I am dumber now for having read some of the pension reform ideas.

Greg Hunter

To summarize, unless we see our economies produce record growth levels over the next ten years (they won’t), we will live in a world where parents are pitted against their children, and neighbors versus neighbors. To understand that, look at the present funding gaps in all the pension systems, and combine that with the rate at which pay-outs increase, as well as the rate at which that rate increases.

It will become clear to the working population that the soon unprecedented amounts and percentages of their wages that will go towards pension plans, will not be used for their own retirement, but are needed for that of the generation before them. And that will happen at a time when downward pressure on wages by unemployment will be massive.

The only solution would be for the baby-boomer generation to voluntarily cut their own pensions by 50% or more, and return the remainder to the funds. That will not happen. Neither will there be politicians brave -let alone numerous- enough to force such cuts in any meaningful sense, not until the baby boomers are no longer the largest voting block in our societies, and rest assured, by then it will be way too late.

For those of you who are already retired or will soon do so, your pensions will be cut drastically within probably 5 years, and certainly 10 years. Think a 75% cut. For those of you under the age of 50, assuming you’d retire at 65, and this is something I’ve said many times before, there will be no pensions, period. 

What there will be is enormous generational battlefields, both metaphorically and literally, in your families, communities and societies.
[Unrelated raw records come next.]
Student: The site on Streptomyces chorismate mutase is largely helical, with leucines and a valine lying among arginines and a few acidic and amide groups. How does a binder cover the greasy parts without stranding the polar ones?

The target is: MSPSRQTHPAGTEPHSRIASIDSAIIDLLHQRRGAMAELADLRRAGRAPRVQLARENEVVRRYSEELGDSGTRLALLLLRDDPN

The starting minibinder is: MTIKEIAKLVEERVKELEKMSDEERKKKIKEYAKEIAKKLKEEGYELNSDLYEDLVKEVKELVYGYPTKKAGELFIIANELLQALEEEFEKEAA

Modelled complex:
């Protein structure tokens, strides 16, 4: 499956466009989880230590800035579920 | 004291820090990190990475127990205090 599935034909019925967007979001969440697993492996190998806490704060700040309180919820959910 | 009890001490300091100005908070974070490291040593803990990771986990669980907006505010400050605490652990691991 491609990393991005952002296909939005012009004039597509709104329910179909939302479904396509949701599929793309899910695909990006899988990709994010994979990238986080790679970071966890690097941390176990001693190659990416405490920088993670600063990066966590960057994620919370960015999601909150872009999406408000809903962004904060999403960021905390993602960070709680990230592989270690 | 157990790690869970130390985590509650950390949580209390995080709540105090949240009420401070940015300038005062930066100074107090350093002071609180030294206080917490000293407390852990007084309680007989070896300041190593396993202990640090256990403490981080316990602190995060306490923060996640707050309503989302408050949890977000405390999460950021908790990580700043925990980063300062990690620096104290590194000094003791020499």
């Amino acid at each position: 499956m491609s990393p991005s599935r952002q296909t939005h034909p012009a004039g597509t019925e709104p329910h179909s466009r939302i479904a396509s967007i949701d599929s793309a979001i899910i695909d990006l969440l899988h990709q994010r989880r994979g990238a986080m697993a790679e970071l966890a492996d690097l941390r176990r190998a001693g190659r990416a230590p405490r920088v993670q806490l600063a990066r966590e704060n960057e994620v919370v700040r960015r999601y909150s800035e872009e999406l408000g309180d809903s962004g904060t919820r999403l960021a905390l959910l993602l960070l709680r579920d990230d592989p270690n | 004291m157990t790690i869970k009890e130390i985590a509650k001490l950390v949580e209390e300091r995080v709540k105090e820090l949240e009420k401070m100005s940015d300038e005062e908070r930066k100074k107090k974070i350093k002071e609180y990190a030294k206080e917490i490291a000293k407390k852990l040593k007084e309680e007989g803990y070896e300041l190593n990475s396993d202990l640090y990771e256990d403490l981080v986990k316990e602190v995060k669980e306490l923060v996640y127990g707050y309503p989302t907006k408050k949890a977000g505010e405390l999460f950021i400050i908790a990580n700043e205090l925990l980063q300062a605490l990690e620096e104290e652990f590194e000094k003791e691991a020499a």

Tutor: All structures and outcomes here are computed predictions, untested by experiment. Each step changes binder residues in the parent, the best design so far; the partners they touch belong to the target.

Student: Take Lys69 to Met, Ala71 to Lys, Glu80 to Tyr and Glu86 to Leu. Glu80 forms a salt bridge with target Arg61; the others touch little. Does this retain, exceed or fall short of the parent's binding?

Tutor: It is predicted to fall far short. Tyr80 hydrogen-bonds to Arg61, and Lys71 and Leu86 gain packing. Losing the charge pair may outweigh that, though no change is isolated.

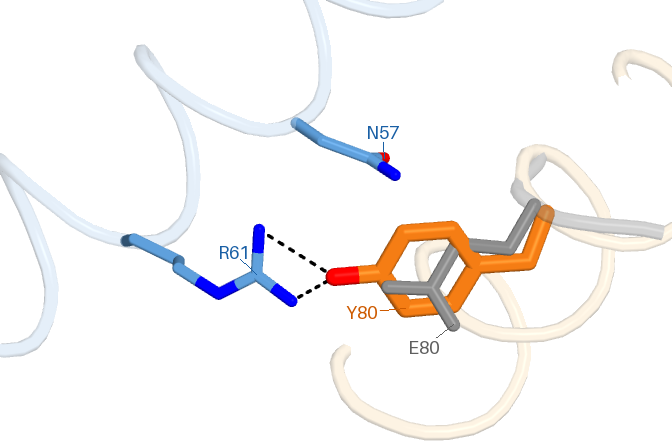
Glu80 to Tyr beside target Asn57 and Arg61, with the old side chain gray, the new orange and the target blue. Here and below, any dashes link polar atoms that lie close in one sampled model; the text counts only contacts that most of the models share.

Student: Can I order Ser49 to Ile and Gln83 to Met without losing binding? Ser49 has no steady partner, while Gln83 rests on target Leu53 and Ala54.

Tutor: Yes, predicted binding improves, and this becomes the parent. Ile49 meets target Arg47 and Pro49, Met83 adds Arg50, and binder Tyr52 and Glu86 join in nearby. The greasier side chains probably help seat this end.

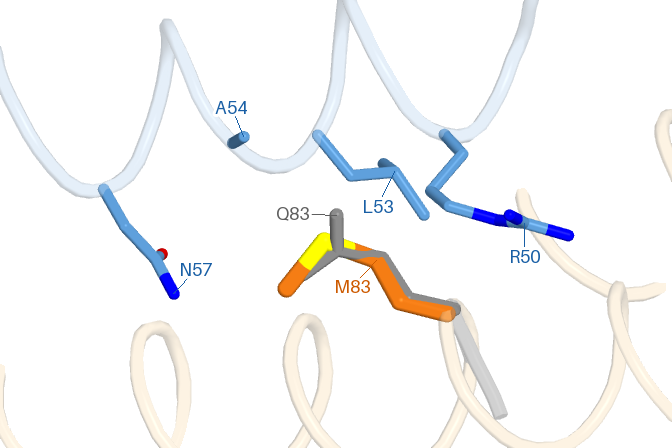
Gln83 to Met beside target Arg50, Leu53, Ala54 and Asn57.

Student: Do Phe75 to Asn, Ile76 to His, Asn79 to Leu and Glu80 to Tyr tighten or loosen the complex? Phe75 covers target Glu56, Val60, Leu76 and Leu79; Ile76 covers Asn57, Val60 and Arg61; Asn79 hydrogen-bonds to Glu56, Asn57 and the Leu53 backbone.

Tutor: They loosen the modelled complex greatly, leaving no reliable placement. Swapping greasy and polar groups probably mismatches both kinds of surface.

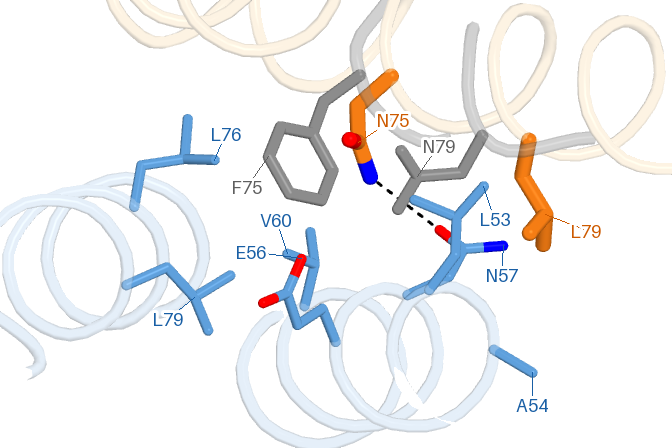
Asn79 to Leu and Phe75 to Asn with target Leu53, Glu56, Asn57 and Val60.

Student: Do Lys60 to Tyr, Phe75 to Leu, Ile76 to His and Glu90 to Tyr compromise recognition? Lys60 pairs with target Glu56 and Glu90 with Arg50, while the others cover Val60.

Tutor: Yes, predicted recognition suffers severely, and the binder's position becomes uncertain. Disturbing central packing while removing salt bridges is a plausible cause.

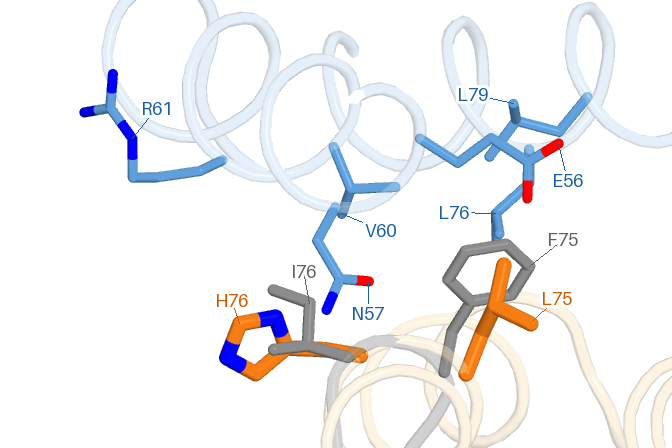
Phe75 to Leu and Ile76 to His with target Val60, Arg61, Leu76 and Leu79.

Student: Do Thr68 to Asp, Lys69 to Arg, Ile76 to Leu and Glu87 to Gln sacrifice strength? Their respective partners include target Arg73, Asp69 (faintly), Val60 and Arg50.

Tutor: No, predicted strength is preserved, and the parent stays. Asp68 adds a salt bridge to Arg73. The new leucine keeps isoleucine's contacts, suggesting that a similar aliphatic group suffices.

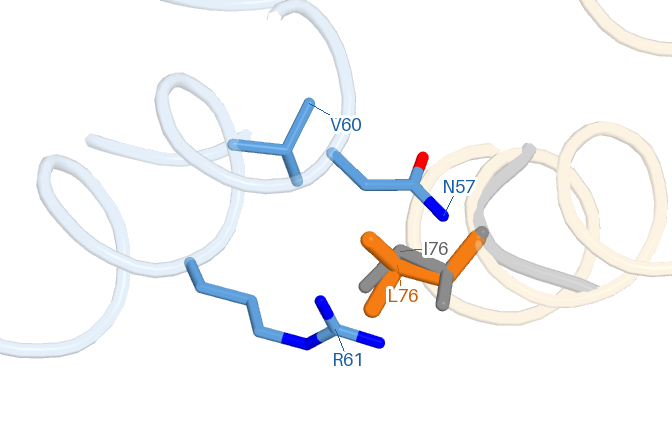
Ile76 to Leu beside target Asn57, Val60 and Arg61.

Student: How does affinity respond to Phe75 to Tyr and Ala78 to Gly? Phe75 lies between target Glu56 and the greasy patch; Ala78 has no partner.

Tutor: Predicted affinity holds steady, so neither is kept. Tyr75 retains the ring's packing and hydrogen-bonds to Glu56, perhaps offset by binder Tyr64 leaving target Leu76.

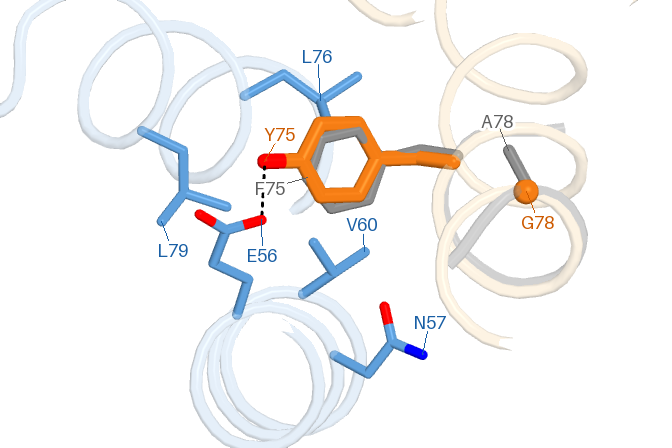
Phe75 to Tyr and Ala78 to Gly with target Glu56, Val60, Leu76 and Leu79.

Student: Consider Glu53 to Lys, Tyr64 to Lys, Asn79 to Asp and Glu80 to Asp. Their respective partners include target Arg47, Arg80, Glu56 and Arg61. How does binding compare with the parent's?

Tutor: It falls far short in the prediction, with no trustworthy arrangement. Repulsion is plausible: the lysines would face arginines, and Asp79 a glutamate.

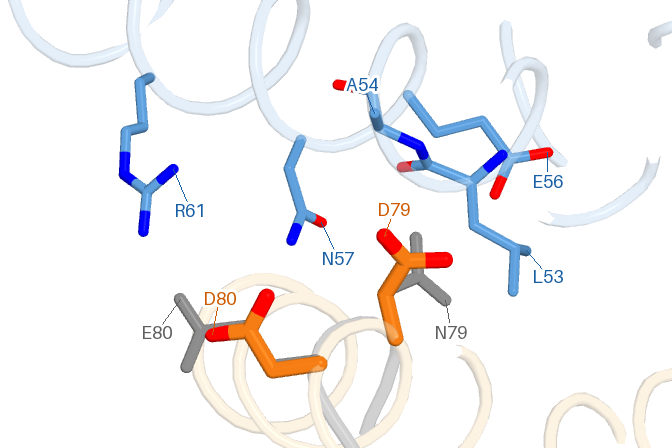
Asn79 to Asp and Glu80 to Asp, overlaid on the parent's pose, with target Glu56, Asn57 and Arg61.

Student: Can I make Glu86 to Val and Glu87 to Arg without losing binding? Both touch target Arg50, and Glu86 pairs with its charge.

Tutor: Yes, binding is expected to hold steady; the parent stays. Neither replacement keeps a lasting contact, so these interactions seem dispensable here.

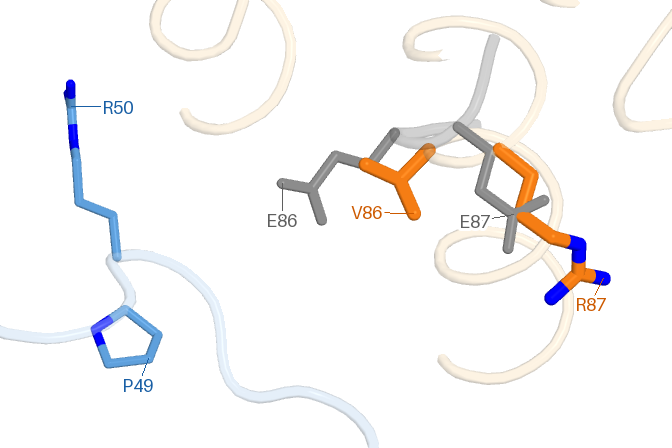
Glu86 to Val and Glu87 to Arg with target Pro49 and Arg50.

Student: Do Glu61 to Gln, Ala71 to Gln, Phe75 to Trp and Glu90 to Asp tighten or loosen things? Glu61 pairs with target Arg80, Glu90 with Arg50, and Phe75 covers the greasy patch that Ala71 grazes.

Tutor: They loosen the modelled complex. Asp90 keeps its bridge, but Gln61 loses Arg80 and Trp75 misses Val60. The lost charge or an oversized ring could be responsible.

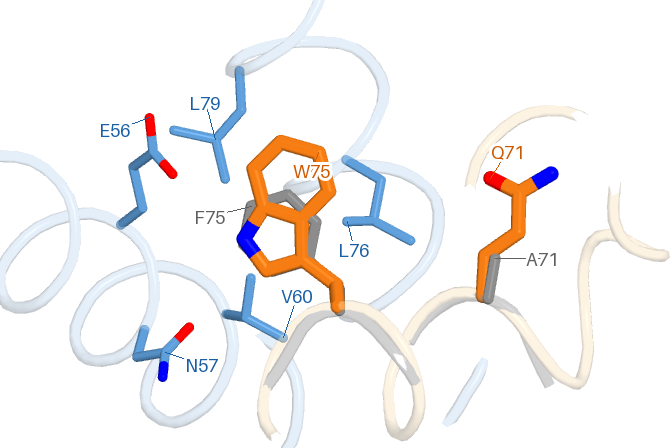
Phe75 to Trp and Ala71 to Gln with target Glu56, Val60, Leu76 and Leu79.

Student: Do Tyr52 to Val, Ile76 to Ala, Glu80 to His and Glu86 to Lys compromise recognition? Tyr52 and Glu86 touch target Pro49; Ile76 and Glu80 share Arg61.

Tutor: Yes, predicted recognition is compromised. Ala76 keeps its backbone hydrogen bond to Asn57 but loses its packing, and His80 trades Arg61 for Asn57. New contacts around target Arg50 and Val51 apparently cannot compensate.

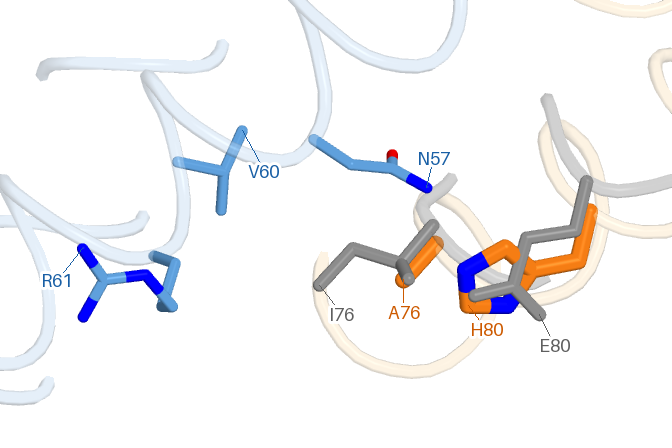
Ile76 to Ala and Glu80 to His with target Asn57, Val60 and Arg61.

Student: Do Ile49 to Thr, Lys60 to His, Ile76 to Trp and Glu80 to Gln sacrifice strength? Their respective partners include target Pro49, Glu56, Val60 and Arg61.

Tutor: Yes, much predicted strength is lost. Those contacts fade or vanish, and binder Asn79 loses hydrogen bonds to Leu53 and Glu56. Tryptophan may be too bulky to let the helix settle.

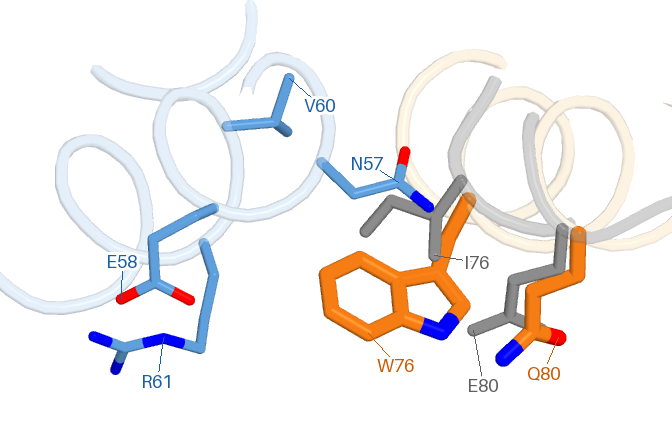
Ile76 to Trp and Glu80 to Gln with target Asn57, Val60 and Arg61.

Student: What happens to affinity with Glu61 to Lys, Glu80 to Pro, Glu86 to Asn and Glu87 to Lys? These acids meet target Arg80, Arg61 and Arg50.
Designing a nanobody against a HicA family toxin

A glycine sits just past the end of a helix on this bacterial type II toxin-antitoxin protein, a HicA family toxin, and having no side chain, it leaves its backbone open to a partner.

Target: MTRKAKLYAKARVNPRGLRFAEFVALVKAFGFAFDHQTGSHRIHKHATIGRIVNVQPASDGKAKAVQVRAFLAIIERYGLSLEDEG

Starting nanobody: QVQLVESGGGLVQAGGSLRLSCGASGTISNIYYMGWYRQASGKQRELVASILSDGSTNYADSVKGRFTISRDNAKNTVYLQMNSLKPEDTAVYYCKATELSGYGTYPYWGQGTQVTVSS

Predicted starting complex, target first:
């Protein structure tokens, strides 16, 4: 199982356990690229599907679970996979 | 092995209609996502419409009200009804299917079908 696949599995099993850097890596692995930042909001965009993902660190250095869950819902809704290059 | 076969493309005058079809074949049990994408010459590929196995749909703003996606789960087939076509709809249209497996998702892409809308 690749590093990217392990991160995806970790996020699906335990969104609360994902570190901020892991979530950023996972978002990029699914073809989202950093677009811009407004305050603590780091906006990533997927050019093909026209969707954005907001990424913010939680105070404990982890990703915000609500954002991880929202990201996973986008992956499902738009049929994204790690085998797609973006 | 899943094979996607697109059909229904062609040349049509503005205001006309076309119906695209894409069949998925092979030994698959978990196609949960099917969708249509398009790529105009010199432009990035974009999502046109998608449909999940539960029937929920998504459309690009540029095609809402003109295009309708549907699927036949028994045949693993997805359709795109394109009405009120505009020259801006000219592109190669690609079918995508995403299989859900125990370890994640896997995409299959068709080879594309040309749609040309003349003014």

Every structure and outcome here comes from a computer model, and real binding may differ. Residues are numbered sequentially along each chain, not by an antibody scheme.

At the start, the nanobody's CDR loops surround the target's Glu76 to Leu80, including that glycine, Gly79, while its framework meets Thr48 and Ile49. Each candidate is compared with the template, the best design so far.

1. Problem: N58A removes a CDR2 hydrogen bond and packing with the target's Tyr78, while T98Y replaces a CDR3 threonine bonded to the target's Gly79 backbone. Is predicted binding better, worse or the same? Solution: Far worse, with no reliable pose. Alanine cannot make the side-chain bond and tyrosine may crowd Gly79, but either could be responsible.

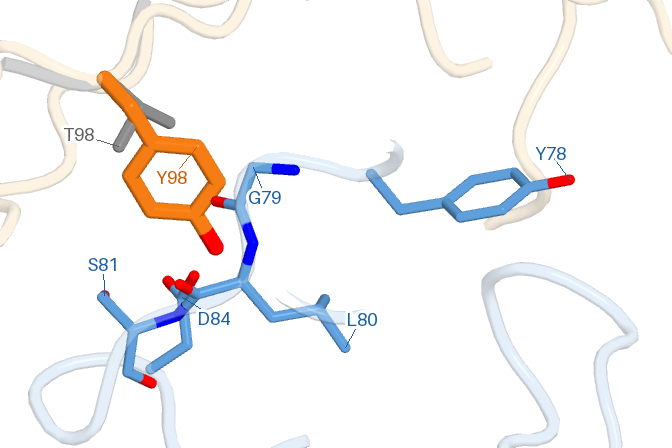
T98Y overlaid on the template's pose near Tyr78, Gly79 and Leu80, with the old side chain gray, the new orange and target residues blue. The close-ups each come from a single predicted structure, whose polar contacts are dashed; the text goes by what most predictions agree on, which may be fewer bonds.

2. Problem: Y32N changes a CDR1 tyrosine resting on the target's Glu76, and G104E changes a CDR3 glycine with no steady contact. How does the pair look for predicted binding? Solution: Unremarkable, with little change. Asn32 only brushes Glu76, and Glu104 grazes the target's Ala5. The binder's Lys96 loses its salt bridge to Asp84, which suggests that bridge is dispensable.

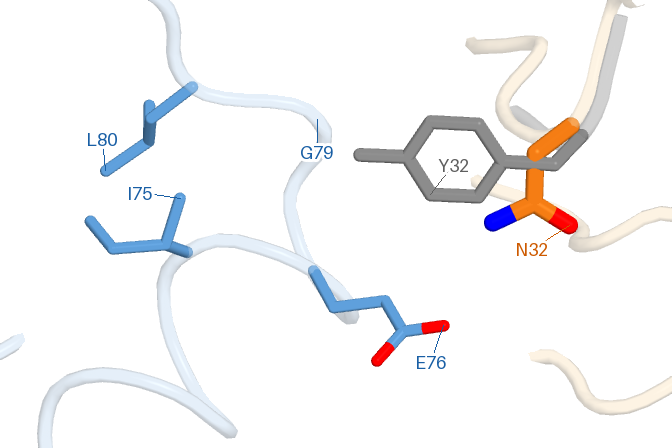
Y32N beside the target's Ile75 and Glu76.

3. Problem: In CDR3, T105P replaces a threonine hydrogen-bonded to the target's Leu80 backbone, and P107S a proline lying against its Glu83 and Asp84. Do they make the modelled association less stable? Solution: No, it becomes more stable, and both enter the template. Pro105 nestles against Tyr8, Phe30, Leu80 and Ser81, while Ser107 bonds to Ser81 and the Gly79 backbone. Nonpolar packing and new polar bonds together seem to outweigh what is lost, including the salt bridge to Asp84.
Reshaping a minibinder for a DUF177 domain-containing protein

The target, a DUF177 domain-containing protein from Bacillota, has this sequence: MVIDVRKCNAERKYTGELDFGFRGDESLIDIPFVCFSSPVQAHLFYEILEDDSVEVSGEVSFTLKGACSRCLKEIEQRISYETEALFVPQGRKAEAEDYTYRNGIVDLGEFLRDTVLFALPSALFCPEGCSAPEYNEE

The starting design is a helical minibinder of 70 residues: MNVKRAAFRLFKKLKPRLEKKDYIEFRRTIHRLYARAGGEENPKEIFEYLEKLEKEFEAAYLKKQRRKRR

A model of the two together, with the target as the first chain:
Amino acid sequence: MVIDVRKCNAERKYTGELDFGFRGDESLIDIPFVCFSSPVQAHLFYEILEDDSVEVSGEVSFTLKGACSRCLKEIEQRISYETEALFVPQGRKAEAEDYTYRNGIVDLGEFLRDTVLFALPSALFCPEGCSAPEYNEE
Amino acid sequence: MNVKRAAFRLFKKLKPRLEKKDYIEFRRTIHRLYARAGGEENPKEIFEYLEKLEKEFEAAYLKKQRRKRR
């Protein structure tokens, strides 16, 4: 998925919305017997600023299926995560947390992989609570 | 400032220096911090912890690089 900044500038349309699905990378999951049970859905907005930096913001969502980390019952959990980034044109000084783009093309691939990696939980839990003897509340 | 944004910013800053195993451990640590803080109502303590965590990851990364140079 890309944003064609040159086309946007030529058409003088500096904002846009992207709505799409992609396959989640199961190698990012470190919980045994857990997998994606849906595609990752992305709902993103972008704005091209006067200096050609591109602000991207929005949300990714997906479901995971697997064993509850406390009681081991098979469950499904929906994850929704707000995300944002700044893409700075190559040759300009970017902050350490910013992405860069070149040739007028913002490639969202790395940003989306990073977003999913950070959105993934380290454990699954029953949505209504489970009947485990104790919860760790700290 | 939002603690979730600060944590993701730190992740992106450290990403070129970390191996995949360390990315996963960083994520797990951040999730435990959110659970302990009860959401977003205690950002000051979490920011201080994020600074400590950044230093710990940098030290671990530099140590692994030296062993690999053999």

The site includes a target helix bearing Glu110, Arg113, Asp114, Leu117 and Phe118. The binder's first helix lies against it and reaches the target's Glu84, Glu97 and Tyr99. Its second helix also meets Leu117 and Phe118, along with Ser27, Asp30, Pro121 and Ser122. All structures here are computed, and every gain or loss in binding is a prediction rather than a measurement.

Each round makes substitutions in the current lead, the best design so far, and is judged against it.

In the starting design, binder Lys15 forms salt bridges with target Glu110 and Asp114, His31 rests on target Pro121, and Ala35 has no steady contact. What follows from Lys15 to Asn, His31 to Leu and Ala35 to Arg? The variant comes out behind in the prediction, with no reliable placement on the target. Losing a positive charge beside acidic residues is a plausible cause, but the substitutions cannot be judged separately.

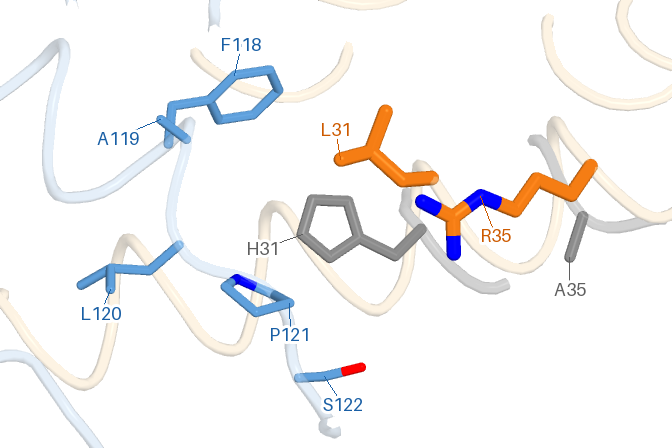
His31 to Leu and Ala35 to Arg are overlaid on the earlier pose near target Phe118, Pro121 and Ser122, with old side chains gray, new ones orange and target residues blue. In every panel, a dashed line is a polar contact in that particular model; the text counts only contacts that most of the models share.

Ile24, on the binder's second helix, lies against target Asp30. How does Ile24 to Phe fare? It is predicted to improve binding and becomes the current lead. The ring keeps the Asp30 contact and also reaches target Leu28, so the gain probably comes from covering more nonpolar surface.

A situation in which pensioners sit by their private pools while their grandchildren scavenge for food would never last long.

The age of entitlement is already over, but, except for the one in a million, you will be far too late in recognizing and realizing that. Let alone adapting to it.

A little more on pensions from the Automatic Earth.  Good Stuff…

Greg Hunter

More on pensions from Karl and the Great State of Illinois who brought us the audacity of a dope, the sellout to Wall Street – Barak Obama.
 

Yes, derivatives.  In teacher pension funds.  How bad is it?

After losing $4.4 billion on investments in fiscal year 2009, and 5 percent on investments in fiscal 2008, the teachers’ pension is now underfunded by $44.5 billion, or 60.9 percent, according to the Commission on Government Forecasting and Accountability’s March 2010 report.

They have 40 cents of every dollar they need.
So what does someone who has no accountability – that is, who won’t be jailed if they make it worse rather than better, do?
Why they go to Vegas and bet it all on Red with a crooked croupier in a crooked casino!
Seriously.

 
 

Herb Kelpman

LOL no pensions for the public sector. I’ve been collecting over 100k for the past 10 years assholes. Frak you two losers!